The architect for Seegård Church was Arne Thorsrud. Håkon Gullvåg’s decoration for Seegård consists of a monumental altarpiece. Christ almost hovers out from a colossal wooden panel, with his scarred hands stretched towards us, but then the scene dissolves into divine and blinding light. The painted light is underscored by the architectural design: The apsidal wall is slanted but the altarpiece stands perpendicular. As such, its panel cuts into the wall and creates a small apse. Daylight floods down from a light shaft above, and this device renders an almost celestial light; the natural mutations of daylight instigate a beautiful play of colours in the altarpiece, such that it shimmers in a distinctly different light than what is experienced in the rest of the church.


In the rectangular field under the Christ-figure, the artist has drawn a “checkerboard” with pictorial spaces. This can be reminiscent of a predella: the long and narrow base under an altarpiece’s middle panel, usually decorated with scenes in narrative progression. In the Seegård altar, we follow the events of Jesus’ last days (The Passion of Christ), with the Triumphal Entry into Jerusalem and the Last Supper on the left. To the right is the Ascent to Golgotha, the Crucifixion and the Deposition. It is particularly during the Lord’s Supper, when parishioners congregate around the altar, that these pictures are seen to best advantage.

As we kneel to celebrate the Eucharist, we can dwell on the stories of the suffering Son of God, but then we lift our eyes to celebrate that he has risen from the dead in triumph. Gullvåg’s version of the Resurrection is a prime example of a picture’s capacity for telling several stories simultaneously; for example, the risen Christ is flanked by tiny symbols of the four evangelists, which allude to Judgment day.
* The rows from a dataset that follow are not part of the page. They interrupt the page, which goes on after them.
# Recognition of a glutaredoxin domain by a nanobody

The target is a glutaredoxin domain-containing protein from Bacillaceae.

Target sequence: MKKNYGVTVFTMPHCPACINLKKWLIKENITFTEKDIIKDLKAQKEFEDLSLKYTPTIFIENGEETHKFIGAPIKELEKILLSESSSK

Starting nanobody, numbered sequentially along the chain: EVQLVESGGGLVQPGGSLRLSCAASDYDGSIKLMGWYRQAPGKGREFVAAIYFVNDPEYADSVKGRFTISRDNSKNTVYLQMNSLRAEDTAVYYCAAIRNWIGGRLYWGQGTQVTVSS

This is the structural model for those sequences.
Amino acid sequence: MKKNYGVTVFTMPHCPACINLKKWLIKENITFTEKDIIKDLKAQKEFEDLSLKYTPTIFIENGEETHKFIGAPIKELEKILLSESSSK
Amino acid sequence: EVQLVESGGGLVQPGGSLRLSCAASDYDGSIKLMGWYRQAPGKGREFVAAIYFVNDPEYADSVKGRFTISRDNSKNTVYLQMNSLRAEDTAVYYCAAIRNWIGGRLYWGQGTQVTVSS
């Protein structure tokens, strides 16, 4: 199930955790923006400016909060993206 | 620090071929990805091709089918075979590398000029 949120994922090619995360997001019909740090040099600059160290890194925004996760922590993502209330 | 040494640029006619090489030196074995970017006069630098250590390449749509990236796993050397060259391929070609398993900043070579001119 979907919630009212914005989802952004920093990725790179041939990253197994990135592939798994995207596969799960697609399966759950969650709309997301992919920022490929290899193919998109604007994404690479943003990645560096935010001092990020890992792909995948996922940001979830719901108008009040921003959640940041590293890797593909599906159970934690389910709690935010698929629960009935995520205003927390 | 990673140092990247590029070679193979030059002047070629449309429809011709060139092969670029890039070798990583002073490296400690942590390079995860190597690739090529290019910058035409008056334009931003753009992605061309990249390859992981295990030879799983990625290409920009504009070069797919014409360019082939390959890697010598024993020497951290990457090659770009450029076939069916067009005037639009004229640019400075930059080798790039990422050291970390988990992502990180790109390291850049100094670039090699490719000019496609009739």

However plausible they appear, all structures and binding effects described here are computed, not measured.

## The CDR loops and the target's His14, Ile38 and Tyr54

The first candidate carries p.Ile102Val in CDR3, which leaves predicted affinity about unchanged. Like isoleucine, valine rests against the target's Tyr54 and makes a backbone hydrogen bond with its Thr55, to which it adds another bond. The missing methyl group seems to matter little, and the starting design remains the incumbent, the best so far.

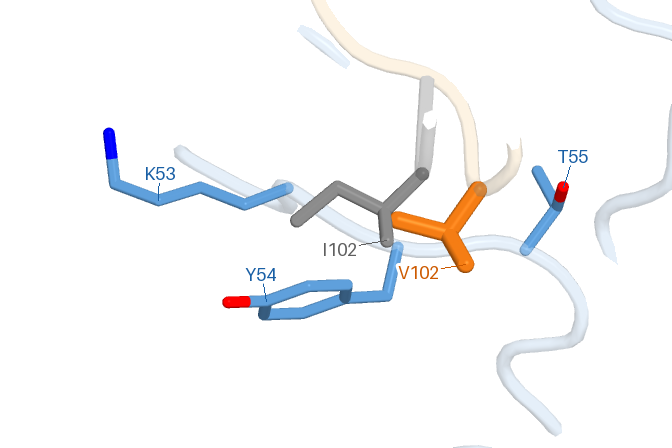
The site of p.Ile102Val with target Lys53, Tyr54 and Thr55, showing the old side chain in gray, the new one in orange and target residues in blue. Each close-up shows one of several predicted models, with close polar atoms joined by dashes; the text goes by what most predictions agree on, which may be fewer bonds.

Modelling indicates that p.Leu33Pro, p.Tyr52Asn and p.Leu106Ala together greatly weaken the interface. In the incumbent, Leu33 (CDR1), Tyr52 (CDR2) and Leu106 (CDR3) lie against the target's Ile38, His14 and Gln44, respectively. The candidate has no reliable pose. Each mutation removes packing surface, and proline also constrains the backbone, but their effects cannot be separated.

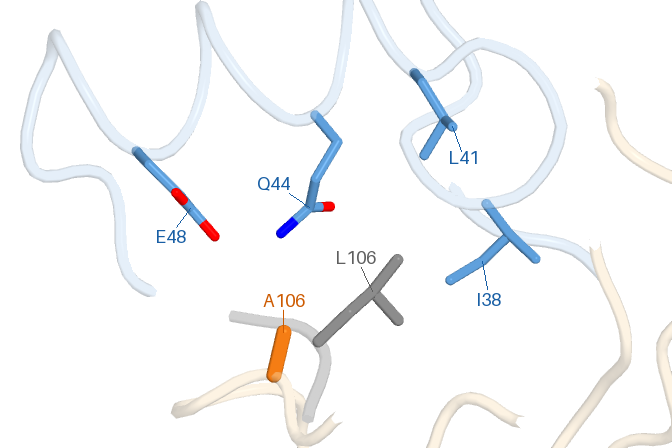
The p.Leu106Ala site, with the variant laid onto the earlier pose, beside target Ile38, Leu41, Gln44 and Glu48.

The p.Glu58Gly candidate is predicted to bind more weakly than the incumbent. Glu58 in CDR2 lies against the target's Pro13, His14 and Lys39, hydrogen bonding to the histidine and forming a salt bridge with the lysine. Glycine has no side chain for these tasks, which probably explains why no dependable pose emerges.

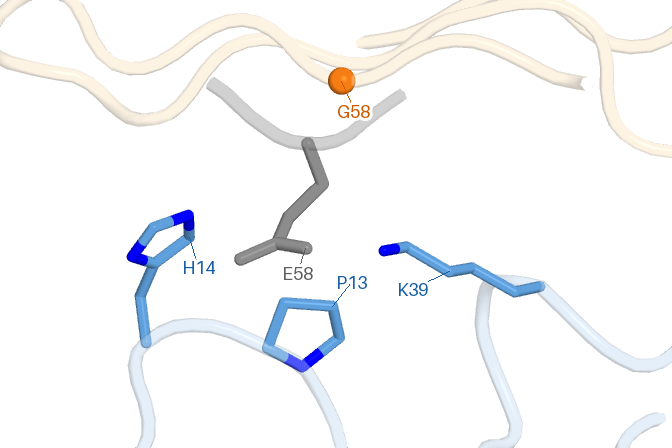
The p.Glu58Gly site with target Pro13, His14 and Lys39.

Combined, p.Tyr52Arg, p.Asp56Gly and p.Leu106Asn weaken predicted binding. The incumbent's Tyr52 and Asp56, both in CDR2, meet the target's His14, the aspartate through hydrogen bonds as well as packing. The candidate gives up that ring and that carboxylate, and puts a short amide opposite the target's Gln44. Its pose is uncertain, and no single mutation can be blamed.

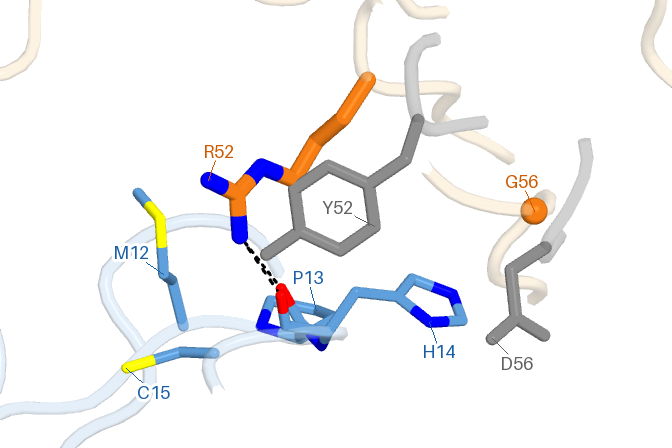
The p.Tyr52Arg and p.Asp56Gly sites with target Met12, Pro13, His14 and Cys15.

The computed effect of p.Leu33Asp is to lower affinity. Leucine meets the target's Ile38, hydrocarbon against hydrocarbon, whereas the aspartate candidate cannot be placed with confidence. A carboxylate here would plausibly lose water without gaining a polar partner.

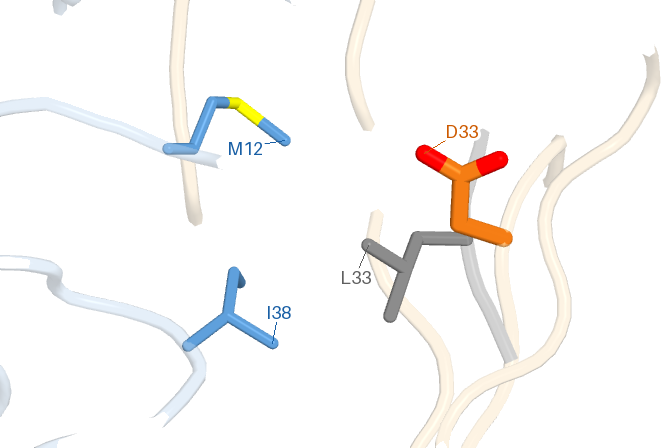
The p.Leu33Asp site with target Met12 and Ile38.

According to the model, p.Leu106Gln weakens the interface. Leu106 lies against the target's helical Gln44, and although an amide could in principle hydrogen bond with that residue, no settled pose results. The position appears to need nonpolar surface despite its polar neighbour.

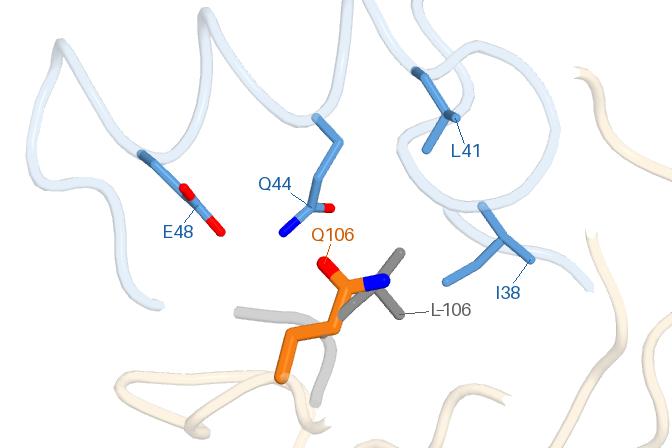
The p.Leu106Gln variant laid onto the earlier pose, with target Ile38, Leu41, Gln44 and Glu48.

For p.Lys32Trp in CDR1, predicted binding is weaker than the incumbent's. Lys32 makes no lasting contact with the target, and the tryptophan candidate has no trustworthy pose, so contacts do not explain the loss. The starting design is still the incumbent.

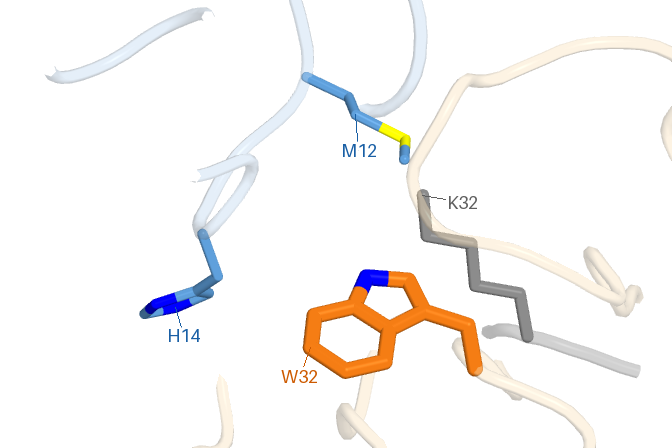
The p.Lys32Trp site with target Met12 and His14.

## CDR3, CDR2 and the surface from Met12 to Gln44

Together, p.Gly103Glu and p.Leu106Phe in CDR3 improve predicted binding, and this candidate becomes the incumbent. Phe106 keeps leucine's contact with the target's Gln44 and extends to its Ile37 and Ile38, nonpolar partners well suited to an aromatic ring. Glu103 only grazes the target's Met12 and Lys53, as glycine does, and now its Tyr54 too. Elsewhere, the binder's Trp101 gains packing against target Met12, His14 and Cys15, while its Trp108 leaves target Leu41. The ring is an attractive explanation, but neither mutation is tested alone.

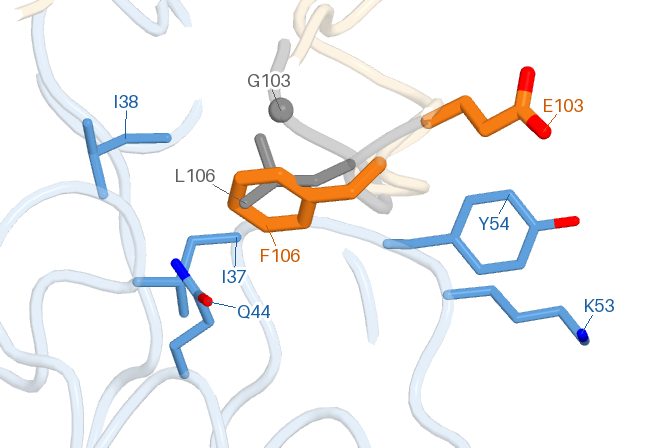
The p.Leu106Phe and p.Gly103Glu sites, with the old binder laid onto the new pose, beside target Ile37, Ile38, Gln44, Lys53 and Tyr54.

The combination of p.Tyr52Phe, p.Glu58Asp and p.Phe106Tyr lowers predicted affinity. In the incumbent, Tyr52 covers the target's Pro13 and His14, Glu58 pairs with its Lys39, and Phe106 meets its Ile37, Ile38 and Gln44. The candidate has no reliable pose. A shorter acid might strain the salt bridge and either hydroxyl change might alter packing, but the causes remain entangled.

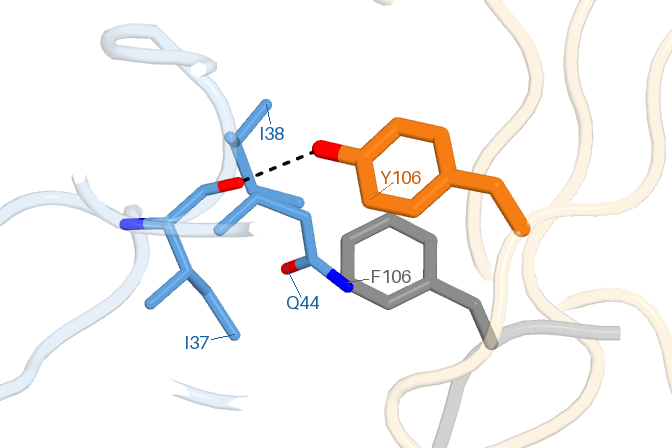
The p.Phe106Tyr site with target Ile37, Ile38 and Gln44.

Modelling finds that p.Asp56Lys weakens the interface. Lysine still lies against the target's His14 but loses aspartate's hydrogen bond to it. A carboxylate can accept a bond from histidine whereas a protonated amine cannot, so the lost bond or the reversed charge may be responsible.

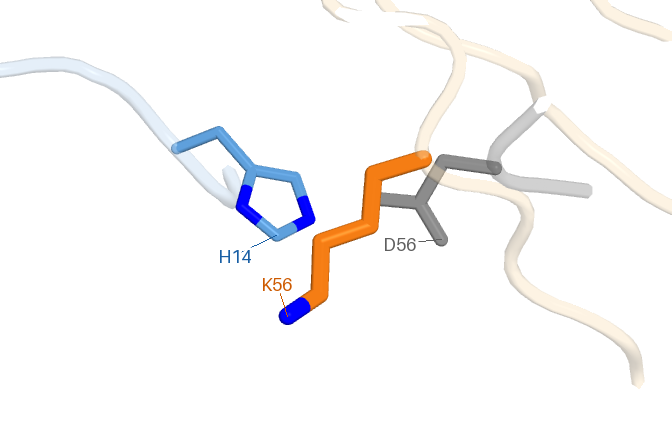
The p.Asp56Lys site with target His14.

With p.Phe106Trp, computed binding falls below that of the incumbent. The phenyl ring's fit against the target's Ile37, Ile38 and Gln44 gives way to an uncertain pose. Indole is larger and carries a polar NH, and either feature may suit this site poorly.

The way the Christ figure dissolves in light can also draw associations to his ascension, and we take part in the moment when Jesus no longer is of this world, but is taken up into the divine realm.

In our meeting the altarpiece, we are not satisfied merely with an explication of the theological content, but we experience a mood, a sense of something unsayable and mystical that is just as important. The polyvalence of the work gives us the possibility of completing it with our own personal associations and visions.